何曉青發出尖叫,但很快被堵了回去,幾個人架著她,粗暴的拖離了現場。
趙場長轉向時櫻,心裡也有些遲疑:
「時同志,你看她剛才那話是瘋狗亂咬人,還是真有啥隱情?」
時櫻心中一嘆,如果真因為自己讓何曉青出來了,那才是憋屈。
「趙場長!」
蔣鳴軒適時的插話進來,聲音清潤,條理清晰:「何曉青死無對證,任憑她說破天,也沒辦法讓死人開口。」
「不過,單憑她今天意圖破壞獻禮工程這一條,讓她在這裡改造就不算冤。」
一想到這,趙場長又後怕又惱火:
「說得在理。這要真讓她毀了圖紙,我也得遭連累。」
重新調查?算了!
忙碌了一早上,午飯倒還算豐盛。
飯後,趙場長把人帶到住所,指著堆成小山的包裹,對時櫻等人說:
「你們先前擱廠房的東西,還有工具,都拉來了。去瞧瞧,別少了啥。」
時櫻走過去,目光掃過那堆小山似的物品,嘴角忍不住抽搐了一下——
何止是沒少,這架勢,怕不是把工廠廠房連帶她們工位上零碎都一股腦打包搬來了!分明是一副不放人的架勢!
連她的薄荷都沒落下。
趙場長臉皮有些薄,趕緊跑了,他們是勞改基地,也是有指標的。
這噴霧機噴桿可以自由伸縮,棉花噴完了,不還有玉米?
時櫻伸手把那盆薄荷撈了出來。然而定睛一看,她微微一愣。
不對,這裝薄荷的陶盆,釉色和紋路,和她記憶中自己那個陶盆不太一樣。
「這盆是我的。」蔣鳴軒不知何時走到她身邊很自然地伸手接過了盆栽。
時櫻有些疑惑:「上次瞧見它,都快被你揪禿了,葉子都沒剩幾片,現在倒是長得挺精神?」
蔣鳴軒指腹輕輕摩挲了一下鮮嫩的葉片,聲音低沉:「讓它長長,真揪禿了它會發脾氣了。
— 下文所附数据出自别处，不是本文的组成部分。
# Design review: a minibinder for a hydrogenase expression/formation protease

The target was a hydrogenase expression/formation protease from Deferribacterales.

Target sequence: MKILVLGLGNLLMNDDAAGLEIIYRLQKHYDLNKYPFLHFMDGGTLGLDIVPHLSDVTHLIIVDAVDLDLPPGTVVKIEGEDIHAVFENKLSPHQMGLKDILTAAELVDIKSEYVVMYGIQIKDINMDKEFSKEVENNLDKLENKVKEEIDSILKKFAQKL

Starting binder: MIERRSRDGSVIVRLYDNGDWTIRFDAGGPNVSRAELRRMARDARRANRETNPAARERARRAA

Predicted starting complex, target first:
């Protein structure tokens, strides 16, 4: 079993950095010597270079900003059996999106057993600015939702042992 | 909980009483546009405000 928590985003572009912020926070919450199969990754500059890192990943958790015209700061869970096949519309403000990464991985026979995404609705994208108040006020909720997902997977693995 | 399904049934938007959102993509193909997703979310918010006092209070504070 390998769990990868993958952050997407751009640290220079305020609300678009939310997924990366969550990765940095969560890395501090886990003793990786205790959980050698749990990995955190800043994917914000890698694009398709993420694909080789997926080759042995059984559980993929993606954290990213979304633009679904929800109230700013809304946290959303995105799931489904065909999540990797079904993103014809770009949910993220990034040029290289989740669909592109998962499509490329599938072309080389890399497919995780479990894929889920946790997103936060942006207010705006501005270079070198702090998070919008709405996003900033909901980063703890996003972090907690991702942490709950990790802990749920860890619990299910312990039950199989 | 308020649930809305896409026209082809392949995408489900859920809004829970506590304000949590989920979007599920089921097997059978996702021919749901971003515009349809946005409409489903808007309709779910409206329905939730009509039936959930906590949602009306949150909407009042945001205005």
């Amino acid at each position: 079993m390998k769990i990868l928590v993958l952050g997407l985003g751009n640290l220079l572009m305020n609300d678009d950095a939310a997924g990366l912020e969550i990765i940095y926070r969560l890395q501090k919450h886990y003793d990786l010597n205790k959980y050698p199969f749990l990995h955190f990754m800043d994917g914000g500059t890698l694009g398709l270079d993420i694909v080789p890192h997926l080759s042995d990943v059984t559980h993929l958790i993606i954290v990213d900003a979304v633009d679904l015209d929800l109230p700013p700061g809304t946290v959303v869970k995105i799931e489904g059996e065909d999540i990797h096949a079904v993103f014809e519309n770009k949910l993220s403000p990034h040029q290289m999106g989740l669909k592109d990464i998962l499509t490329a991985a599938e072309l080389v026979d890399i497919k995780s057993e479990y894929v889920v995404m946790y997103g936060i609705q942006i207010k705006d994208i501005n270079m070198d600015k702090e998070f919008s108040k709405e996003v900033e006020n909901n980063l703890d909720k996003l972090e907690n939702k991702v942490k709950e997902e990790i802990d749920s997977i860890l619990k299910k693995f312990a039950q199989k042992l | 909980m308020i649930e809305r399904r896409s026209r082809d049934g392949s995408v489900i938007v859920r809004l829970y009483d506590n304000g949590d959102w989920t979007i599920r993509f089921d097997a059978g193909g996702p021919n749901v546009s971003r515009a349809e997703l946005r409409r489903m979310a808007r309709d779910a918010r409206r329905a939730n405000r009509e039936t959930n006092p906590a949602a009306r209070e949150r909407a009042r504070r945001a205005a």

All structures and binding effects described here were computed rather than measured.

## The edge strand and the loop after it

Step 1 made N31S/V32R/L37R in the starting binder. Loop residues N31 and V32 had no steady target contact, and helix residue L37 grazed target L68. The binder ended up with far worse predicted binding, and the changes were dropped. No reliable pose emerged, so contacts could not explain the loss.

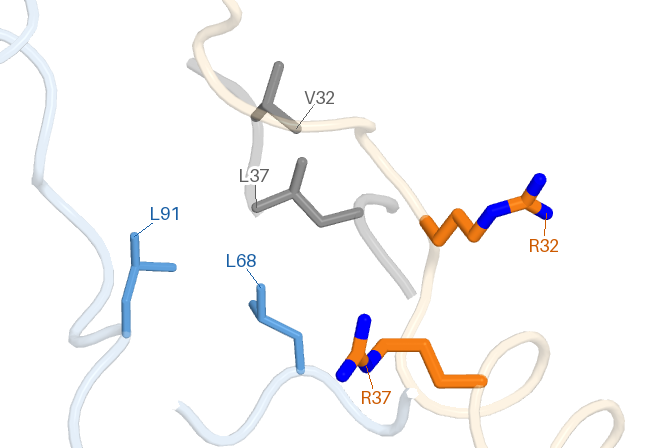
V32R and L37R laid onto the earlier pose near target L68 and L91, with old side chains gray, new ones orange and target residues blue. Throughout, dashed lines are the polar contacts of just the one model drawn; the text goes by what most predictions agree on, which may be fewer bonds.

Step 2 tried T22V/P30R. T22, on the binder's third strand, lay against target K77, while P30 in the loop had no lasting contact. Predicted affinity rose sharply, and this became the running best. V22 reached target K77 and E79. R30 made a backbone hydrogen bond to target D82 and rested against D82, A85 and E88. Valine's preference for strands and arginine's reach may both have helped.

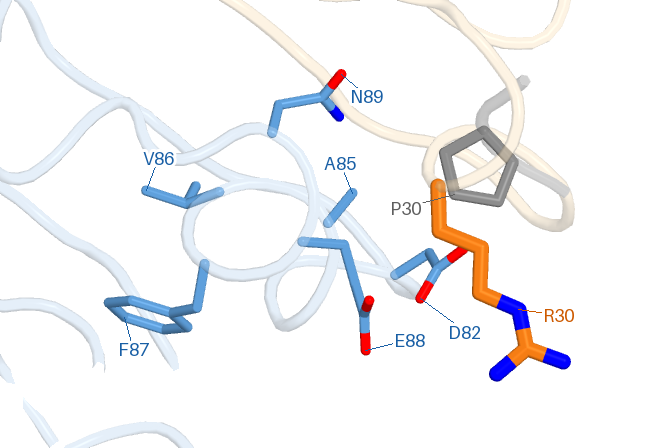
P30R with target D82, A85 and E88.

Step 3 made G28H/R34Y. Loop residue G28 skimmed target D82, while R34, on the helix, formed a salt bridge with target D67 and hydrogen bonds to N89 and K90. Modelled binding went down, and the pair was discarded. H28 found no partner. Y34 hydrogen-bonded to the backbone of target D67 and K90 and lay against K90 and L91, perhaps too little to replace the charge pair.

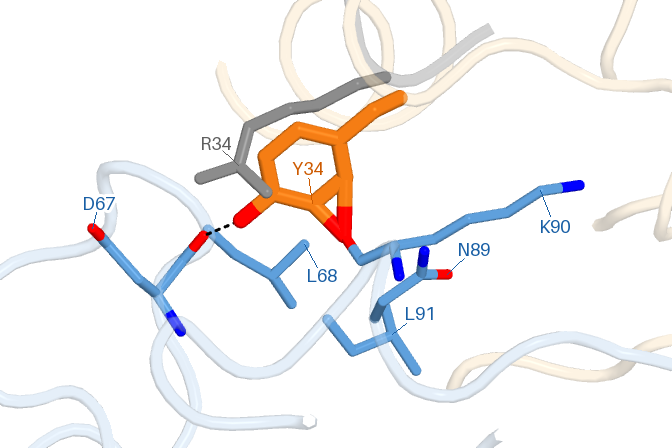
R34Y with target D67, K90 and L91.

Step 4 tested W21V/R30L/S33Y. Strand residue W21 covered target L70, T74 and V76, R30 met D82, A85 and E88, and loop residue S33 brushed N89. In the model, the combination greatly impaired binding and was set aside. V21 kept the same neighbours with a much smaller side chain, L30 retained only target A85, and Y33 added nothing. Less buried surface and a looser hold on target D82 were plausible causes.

」
時櫻笑道:「沒想到你還挺幽默。」
蔣鳴軒正色道:「幽默隻是我微不足道的優點之一,除了幽默,我還有英俊。」
時櫻一愣,笑得停不下來。
蔣鳴軒看著她的笑容,也跟著眉眼彎彎。
隻有他自己清楚,哪是什麼「怕它生氣」這樣的歪理由。
愛與重逢是他畢生所求。
再想摘葉子泡水卻是捨不得了,好好供著吧。
希望能陪它年年復年年。
……
兩天後。
時櫻的調試進入了尾聲,在她吹毛求疵改進了不下數十遍後,圖紙可以正式投入生產了。
這是農墾部的活,就不歸時櫻管了,但是,她向農墾部提出了一個要求。
她原本想著項目結束後,自己可能會被國安部帶走。
結果沒想到,一直到回到家裡,國安部那裡都沒什麼動靜。
還是王部長來的時候說,那位洩露技術的方技術員被抓了。
所以,時櫻身上的嫌疑就洗清了。
與此同時。
京市空軍政治部接收到了一則文件指令。